On another level, the grieving couple may isolate themselves from friends who have more than one child due to feelings of jealousy and pain. It is completely normal for women to feel resentment towards others who were able to conceive more than once.
Since secondary infertility is often unrecognized as a problem, couples may feel tentative about seeking support and communicating their feelings, afraid they may be perceived as ungrateful for the child they have already.
Finding support is helpful! It is not unusual for a second pregnancy to become a matter of obsession.
Differences on how to cope and whether to accept the situation as such may affect a couple’s relationship. When this hits crisis level, professional help from a marriage counselor or a psychotherapist can help.

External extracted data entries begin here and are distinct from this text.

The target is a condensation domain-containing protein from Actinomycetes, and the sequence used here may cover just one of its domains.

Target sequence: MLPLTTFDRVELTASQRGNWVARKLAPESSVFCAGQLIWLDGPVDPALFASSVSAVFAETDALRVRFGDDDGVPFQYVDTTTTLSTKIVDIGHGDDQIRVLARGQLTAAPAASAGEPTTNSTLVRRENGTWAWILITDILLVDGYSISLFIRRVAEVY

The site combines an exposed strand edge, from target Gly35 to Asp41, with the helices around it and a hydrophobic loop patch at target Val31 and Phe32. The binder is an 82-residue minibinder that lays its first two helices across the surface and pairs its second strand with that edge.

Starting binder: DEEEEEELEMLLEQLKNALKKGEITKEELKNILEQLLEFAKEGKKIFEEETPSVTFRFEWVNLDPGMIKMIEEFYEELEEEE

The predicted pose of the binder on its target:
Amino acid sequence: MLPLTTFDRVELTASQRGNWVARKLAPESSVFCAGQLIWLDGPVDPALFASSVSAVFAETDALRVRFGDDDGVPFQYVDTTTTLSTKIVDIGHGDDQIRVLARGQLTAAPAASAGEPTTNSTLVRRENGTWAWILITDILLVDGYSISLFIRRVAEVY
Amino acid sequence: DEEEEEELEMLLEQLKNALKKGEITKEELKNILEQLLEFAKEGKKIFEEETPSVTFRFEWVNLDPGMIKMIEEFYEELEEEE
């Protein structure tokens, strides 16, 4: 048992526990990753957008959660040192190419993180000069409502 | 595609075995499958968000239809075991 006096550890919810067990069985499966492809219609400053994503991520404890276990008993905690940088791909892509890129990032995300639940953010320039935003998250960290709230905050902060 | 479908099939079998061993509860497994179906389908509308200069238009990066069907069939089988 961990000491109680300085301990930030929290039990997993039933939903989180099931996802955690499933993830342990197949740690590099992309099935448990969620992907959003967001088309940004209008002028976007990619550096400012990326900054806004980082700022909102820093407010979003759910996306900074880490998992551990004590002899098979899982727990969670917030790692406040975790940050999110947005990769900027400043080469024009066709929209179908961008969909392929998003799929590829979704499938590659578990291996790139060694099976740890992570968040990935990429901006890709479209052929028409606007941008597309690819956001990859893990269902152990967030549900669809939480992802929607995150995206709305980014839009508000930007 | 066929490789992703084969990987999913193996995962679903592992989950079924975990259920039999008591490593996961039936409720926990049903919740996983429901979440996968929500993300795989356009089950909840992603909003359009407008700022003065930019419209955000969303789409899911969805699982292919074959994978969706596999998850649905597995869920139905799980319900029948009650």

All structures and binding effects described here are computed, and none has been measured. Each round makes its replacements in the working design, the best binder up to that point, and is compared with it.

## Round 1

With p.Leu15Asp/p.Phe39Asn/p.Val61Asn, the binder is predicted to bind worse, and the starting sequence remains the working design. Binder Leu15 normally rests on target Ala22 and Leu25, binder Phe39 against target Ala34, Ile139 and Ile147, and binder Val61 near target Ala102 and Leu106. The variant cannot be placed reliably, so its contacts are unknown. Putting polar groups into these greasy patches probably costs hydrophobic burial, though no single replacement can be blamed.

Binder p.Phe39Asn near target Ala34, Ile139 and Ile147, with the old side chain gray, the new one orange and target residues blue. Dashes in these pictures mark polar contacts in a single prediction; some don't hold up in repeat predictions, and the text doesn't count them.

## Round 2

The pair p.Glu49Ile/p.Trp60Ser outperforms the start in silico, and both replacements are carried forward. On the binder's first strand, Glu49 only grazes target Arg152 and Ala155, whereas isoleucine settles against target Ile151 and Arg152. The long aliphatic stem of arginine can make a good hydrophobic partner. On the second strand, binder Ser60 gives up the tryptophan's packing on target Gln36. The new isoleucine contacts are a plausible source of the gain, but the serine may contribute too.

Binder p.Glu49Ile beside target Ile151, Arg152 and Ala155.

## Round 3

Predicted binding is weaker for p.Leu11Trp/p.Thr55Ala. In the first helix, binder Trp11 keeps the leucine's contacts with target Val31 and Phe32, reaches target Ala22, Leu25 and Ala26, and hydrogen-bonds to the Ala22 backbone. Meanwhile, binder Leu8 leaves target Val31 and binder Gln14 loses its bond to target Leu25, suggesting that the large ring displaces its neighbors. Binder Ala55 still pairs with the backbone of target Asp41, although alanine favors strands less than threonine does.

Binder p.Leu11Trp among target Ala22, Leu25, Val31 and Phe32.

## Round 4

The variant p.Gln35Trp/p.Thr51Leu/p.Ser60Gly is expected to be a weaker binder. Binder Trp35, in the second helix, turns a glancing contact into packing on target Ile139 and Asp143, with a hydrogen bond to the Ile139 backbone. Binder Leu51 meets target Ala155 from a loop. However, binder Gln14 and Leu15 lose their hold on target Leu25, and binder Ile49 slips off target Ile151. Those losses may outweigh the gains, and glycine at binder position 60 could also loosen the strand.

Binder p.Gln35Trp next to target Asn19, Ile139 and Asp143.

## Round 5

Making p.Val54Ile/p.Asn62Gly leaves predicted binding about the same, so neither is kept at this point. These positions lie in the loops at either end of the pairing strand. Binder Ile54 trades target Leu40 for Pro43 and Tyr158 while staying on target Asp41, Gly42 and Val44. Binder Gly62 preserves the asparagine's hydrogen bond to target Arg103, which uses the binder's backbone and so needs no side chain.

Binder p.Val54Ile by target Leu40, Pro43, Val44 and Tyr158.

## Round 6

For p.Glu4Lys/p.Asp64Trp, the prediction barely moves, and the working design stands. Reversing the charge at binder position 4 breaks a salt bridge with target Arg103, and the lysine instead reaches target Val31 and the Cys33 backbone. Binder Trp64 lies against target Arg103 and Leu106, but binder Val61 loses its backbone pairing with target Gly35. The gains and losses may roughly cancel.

Being with other parents going through the same pain and loss will also help couples cope with their own feelings of sorrow,
Once both parents have accepted that they are facing secondary infertility, they will need to make more decisions as a couple – primarily about whether to treat the problem at all and, if so, when to end it.
It will be necessary to talk to one’s child, and to do so in a manner that is age-appropriate. No doubt he or she has felt the fall-out of this emotional journey and may have thoughts or feelings to express.
Though there may be discontentment, with counseling and communication, couples learn in time to accept and focus on their nuclear family of three and channel their energies to raising their only child well.